Tuesday, October 21, 2008

More on the weekend

Saturday morning we were up bright and early heading out to Port Clinton to go perch jerking. It was a beautiful day - mostly sunny yet crisp. Unfortunately it only got worse from there.

I wore a long sleeved cotton knit shirt, a long sleeved hoodie sweatshirt, and a thick fleece jacket. I also wore a pair of polypropelene thermal underwear, a pair of leggings and a denim skirt with a pair of cotton socks and a pair of thermal socks. I figured layering was the way to go. I also had a second jacket, a pair of gloves, a fleece headband, and another long sleeved thermal shirt in a baggie just in case I got a little cold. And it was a good thing I had these things along.

We got on the boat and headed off about 8 am. By 9 am we dropped anchor. We started fishing and weren't really catching much of anything. Sure there were a few fish here and there, but nothing notable. Then the wind picked up. I added the gloves and fleece headband. The boat began to toss. They were only 1-3 foot swells, but it was enough to make it difficult to fish. Ya see, perch school near the bottom of the lake, so you want to keep your bait near the bottom. Well if the boat rises 3 feet, your bait rises off the bottom 3 feet - moving away from the perch.

If that wasn't bad enough, by 10:30 we were experiencing 7 to 9 foot swells. This was when my brain and my belly had had enough. I was absolutely green. Then it got worse! Yes, worse I tell you! Captain Joe decided to move the boat to a different location south of the islands where we could still find fish but where we would have some shelter from the wind. He took off and I was hit with a wall of water. Yep, 50 degrees, 9 foot swells, and now I am soaking wet! So much for all the layers I intelligently wore.
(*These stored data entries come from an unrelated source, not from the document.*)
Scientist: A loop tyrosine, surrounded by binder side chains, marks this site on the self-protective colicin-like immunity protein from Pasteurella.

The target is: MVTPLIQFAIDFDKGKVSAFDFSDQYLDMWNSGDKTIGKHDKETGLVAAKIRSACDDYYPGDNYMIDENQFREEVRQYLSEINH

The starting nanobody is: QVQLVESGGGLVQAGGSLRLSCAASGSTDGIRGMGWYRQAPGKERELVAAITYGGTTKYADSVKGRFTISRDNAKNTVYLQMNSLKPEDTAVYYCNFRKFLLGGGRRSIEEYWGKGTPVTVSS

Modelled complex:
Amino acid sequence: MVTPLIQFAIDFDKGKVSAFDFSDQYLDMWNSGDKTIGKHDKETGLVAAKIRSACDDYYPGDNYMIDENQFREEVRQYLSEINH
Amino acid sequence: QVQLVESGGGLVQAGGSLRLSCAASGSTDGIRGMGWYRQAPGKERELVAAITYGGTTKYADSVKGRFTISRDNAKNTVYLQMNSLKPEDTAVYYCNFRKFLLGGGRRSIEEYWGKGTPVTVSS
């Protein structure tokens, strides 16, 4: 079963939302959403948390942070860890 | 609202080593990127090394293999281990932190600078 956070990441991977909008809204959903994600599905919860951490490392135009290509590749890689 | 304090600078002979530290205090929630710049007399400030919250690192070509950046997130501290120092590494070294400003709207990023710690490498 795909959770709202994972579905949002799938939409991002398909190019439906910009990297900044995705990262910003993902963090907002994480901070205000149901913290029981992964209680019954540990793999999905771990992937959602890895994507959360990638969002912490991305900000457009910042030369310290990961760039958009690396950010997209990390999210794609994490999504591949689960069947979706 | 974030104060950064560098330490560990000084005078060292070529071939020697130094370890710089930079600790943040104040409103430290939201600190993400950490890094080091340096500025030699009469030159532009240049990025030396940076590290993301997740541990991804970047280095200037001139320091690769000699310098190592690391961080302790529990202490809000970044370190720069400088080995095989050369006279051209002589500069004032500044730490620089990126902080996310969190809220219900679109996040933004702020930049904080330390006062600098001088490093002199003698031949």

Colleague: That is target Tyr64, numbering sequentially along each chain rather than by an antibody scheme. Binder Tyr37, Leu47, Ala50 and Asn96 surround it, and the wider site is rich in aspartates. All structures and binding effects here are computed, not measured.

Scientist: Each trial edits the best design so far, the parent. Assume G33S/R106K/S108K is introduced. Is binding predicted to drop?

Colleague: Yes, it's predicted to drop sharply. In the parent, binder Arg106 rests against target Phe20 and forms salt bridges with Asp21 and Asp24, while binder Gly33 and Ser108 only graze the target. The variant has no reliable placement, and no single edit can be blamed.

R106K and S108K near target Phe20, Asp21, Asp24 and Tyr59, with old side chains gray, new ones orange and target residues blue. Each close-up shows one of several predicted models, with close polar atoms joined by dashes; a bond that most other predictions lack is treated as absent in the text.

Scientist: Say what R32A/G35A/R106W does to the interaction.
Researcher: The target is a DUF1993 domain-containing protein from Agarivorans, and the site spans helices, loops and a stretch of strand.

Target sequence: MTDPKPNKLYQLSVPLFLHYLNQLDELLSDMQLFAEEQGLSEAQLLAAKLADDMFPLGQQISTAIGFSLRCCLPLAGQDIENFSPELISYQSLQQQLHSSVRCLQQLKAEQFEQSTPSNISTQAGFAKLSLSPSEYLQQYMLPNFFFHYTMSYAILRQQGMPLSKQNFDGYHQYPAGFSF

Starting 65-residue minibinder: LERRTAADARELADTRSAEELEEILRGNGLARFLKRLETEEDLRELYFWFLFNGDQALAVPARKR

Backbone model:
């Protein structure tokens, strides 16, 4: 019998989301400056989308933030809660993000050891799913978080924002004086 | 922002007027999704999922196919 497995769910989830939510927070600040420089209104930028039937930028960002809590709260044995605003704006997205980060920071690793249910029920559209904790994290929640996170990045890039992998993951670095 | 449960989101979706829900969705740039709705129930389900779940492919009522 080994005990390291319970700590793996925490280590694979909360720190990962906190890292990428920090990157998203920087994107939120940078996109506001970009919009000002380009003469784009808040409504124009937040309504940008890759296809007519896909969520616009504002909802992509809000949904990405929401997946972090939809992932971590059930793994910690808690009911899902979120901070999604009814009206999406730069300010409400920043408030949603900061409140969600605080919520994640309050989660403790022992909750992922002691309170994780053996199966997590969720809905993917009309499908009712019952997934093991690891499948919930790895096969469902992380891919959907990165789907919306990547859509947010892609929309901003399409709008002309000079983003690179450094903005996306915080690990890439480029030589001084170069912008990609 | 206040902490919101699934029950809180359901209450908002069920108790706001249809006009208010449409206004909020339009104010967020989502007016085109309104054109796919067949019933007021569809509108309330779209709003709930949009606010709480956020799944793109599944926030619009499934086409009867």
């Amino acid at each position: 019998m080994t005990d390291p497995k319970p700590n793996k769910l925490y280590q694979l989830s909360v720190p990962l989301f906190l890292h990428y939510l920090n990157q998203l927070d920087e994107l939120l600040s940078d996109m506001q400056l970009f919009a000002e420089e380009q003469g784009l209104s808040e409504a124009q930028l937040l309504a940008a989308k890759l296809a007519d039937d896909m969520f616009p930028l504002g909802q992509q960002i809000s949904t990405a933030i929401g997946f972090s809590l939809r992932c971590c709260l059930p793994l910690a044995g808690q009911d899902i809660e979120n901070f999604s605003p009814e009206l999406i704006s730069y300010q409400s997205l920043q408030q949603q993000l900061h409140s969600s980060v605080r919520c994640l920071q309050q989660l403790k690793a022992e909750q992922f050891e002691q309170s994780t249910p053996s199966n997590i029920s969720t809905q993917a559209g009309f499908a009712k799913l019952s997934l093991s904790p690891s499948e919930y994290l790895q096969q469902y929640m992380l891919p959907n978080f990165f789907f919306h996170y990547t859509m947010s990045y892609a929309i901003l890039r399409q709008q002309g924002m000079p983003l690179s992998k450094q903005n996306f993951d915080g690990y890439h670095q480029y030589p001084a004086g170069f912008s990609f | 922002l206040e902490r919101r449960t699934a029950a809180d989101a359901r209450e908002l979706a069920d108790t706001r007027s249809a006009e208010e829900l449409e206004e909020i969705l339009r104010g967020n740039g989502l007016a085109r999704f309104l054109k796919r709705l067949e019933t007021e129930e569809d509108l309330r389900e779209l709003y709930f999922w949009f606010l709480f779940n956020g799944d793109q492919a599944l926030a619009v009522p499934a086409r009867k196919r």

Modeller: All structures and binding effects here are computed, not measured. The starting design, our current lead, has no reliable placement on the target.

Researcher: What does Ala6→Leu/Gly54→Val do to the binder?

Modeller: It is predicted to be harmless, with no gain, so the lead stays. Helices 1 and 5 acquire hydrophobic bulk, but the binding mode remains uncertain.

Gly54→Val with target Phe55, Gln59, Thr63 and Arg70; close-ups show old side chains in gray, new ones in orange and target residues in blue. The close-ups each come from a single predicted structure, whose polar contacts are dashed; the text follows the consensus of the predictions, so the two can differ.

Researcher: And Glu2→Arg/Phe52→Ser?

I was completely miserable at this point and ready to burst into tears. Fortunately the first mate took pity on me and he and the captain allowed me to sit in the cabin with him. There I took off a lot of my soaked clothing - skirt, hoodie, fleece, gloves - and sat in the sun. I had taken a dramamine early on and so I was quite sleepy. I laid out with my wet legs in the sun and dried out while I napped. The captain and first mate would come in from time to time to chat with me and see how I was doing. They even offered me a snack of some crackers and a very delicious smelling catfish cheese spread (I politely declined - it smelled good but I wasn't entirely sure the movement of the boat would allow my stomach to agree).

About 2 pm we started to head back into the marina and got in about 3 pm. In all, we managed to catch about 12 fish. No one had done very well on the boat. There was a group of men that took pity on us and gave us their fish, and the mate gave us a few of his. We dropped our catch off at the cleaning shack, unloaded the boat, loaded the car and headed to supper. In all, we had about 30 fish, mostly small. They were 7.5 lbs of live weight, 2.5 lbs filleted.

We found a little diner in town and had burgers for a very late lunch. We finished eating before the fish were ready so we did a little shopping. The used book store was not much to mention except they had a signed copy of Goldwater's The Conscience of a Conservative. The bead store was more to brag about. The store had every kind of bead and bauble you could imagine packed into this teeny tiny storefront. I had a ball looking through all the beads and wished I had hundreds to spend - I could have easily done it. In the end I got some lovely very large glass "pearls" and some black cut glass beads.


1 Comment:

The Kevin Trudo said...

When I was a kid I used to catch perch on a cane pole with my grandfather. We would walk way out of the breakers up in Milwaukee. There's two stories attached to this post that I save for later, but this brought me back to those incredible days and a less awesome trip catching dolphinfish in Mexico...I was ill.